Звеждовский выглядел в блестящем штабном мундире очень эффектно.
— Что мы должны делать? — спросил Мстислав.
— Что есть силы сдерживать крестьянские выступления, если они будут, — мрачно сказал Кастусь. — Не время для крови. Да и потом, какая из них польза, из разрозненных? Вот когда уже зальют мужикам сала за шкуру, как ощутят на своей спине, что оно такое, царская воля, тогда будем бить в набат.
— И все-таки жаль, что не начали раньше готовиться, — отметил Алесь. — Удобный момент. И в Варшаве заговор.
— Смели они варшавский заговор, — заявил Ямонт, — обманули... Ну что ж, поедем. Брошу университет. Сошлюсь на больные глаза.
— И все-таки потерпим, хлопцы, — предложил Кастусь, — а то получится несчастье, как у бедных хлопцев из кружка Витковского. Разогнали, арестовали. А из-за этого провалилась организация Виленской гимназии. Первый провал. Пять месяцев прошло, а вспомню — сердце болит. Кто там остался, Алесь?
— Мало. Далевский Титус, Богушевич Франтишек, еще несколько человек да мой брат. В глубокое подполье ушли хлопцы. Видел я старшего брата Титуса, Франтишка. Горюет страшно. Есть и у них нелегальная организация, возглавляют ее он да Гейштар Якуб, то Франтишек говорит: как осиротели они без молодых.
— Ну их к дьяволу! — нервничал Мстислав. — Сморкачи панские, белая кость.
— Правильно, — неожиданно поддержал Звеждовский.
— Но-но, — возразил Мстислав, — сам давно ли белым был.
— Ты же меня перевоспитал, — засмеялся Людвик.
— Да уж, — буркнул неуклюжий Грима, ты, Людвик, расскажи, что слышал во дворце.

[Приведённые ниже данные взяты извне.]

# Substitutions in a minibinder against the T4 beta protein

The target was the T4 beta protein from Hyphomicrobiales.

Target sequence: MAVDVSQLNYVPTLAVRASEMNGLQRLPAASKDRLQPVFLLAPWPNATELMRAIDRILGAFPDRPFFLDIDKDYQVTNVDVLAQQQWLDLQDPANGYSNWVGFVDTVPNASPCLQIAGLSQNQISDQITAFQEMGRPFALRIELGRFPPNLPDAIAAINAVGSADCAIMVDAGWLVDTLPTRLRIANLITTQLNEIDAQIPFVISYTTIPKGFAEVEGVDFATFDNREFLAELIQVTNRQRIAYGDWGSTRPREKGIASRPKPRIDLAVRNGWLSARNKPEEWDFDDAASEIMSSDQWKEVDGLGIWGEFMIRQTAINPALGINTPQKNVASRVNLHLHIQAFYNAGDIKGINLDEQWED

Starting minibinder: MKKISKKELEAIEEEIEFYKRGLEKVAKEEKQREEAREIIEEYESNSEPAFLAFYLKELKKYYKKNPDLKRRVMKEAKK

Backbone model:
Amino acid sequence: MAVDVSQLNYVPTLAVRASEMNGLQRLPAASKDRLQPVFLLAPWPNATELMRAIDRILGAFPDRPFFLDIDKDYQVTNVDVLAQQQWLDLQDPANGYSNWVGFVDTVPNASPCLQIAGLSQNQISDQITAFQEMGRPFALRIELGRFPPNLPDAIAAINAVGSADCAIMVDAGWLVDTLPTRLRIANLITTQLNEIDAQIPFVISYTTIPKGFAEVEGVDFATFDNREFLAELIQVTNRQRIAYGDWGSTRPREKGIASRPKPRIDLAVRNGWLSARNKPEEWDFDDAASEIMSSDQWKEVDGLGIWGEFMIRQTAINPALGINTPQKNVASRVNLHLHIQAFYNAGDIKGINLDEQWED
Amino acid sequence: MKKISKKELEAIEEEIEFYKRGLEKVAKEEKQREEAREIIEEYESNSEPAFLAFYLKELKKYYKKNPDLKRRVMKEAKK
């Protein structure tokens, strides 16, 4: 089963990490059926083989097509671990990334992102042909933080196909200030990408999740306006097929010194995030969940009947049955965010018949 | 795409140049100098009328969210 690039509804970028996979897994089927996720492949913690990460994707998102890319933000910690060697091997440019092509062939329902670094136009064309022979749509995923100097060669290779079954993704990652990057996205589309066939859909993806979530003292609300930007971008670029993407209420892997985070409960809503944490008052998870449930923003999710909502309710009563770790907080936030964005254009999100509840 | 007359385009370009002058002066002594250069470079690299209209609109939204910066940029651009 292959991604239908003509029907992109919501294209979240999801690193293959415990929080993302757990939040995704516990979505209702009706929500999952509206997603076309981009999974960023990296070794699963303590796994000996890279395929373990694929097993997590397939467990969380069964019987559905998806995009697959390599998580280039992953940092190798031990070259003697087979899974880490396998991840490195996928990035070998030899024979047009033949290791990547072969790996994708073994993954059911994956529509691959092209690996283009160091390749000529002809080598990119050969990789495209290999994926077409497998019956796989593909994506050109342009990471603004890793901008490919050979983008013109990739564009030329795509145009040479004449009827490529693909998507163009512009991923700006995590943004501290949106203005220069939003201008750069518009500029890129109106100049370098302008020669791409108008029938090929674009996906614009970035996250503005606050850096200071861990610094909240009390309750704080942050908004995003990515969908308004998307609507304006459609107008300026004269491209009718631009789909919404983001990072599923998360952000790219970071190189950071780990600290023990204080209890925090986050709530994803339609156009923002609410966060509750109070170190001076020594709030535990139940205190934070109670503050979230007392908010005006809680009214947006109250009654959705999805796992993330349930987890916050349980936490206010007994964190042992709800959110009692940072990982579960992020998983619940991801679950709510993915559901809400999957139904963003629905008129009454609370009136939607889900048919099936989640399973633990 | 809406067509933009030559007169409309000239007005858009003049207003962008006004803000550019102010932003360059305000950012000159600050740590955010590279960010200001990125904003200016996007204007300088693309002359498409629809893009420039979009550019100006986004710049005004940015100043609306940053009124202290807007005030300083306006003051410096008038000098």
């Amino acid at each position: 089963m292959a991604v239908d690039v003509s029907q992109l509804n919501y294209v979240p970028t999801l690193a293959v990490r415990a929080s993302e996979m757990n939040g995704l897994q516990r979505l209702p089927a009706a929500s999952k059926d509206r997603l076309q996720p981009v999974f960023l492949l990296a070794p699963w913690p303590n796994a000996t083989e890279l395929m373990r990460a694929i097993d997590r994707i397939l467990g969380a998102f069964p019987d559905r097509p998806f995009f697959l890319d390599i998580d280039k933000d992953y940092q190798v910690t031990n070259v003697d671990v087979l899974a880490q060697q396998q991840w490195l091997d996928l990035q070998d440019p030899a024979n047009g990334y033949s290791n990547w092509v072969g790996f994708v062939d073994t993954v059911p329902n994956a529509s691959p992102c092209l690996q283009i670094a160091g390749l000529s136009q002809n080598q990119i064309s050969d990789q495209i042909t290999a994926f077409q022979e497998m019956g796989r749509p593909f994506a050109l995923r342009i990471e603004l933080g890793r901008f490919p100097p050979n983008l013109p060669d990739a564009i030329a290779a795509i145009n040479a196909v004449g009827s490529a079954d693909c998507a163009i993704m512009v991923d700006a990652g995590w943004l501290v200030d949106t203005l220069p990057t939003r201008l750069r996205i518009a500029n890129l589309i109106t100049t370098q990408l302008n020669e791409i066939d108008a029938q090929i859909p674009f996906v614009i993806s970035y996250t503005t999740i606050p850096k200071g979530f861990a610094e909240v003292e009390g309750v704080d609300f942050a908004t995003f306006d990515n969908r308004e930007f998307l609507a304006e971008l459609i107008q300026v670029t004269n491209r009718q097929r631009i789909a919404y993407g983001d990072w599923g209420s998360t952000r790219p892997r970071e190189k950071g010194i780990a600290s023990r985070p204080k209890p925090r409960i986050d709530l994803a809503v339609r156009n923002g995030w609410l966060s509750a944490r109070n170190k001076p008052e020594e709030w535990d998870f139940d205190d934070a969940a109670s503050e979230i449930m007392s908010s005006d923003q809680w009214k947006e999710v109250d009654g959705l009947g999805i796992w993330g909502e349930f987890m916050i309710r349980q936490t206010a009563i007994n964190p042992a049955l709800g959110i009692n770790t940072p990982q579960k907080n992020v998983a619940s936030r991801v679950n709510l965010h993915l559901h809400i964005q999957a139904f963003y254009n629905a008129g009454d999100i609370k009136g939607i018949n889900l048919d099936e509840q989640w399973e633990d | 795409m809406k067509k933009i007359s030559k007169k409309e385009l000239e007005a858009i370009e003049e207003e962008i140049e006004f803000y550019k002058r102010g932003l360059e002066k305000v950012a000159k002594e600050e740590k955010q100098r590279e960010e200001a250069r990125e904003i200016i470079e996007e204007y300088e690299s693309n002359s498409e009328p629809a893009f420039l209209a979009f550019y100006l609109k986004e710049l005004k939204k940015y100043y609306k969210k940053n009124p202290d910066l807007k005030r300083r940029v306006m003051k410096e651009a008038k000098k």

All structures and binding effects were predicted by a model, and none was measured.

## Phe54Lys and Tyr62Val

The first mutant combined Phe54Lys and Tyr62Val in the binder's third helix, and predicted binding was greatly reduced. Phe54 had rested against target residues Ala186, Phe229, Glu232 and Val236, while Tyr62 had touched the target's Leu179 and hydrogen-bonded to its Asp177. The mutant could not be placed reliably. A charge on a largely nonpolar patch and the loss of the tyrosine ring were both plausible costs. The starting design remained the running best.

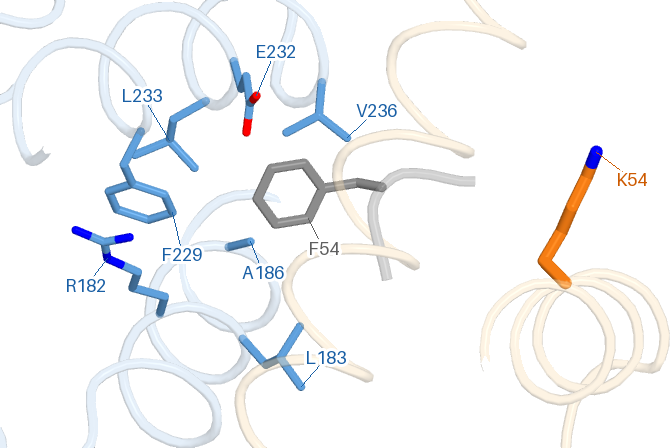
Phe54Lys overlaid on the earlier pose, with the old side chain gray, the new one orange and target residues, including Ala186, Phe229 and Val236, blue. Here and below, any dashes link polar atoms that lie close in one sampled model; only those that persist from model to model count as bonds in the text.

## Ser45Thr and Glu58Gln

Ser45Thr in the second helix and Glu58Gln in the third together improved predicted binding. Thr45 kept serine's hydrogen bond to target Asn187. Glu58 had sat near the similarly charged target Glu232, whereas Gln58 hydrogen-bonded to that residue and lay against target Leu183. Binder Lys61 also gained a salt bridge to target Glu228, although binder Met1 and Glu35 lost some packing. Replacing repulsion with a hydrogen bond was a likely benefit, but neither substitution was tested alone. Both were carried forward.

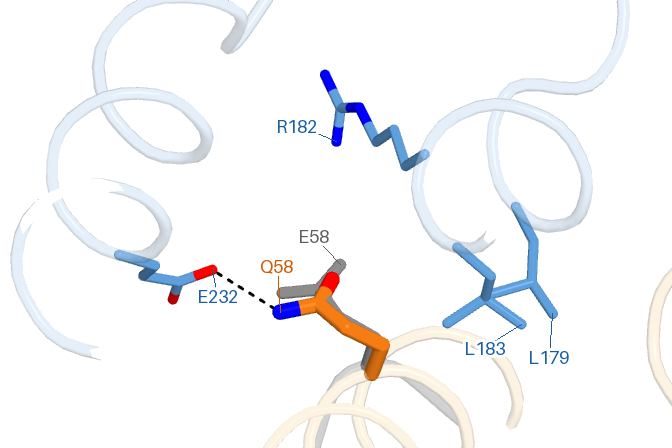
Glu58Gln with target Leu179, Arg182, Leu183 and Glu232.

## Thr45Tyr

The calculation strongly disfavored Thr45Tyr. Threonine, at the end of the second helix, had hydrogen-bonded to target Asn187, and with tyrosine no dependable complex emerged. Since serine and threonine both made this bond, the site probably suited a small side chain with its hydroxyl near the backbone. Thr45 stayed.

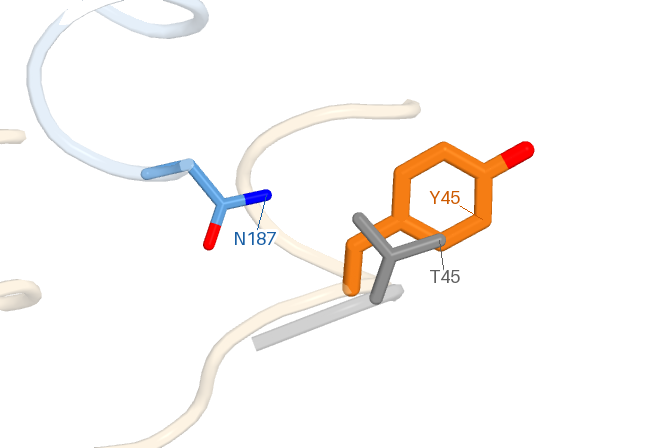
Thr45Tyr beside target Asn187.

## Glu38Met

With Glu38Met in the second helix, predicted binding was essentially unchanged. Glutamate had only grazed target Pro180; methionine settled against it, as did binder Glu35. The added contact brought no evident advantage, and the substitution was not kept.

— Что ж, — Звеждовский думал. — Приятного мало. Пойдут на некоторые уступки полякам и замажут им рот. Был я у великой княгини Елены Павловны. Круг узкий. Статс-секретарь Корницкий, приехавший из Варшавы, министр внутренних дел Ланской, Валуев, еще несколько человек. Впечатление: немного испуганные люди. Да и в самом деле, как не испугаться. Не говоря о Польше, вся Литва и Беларусь служат панихиды по убитым. А у властителей никакого чувства нравственной силы. Валуев сказал Корницкому, что тут одно войско не поможет. Долгоруков говорит Валуеву: «On prend la chose trop l g rement chez nous». Тот ему: «Je tiens pour certain que la chose est tr s grave». Князь только оглянулся: «Chutt! Il n'en faut pas parler»1. А тот: «Но почему?»... Корницкий привез от наместника письмо о том, что защищать дальше такой режим невозможно и что надо либо сделать уступки, либо править царством изо дня в день штыками и картечью.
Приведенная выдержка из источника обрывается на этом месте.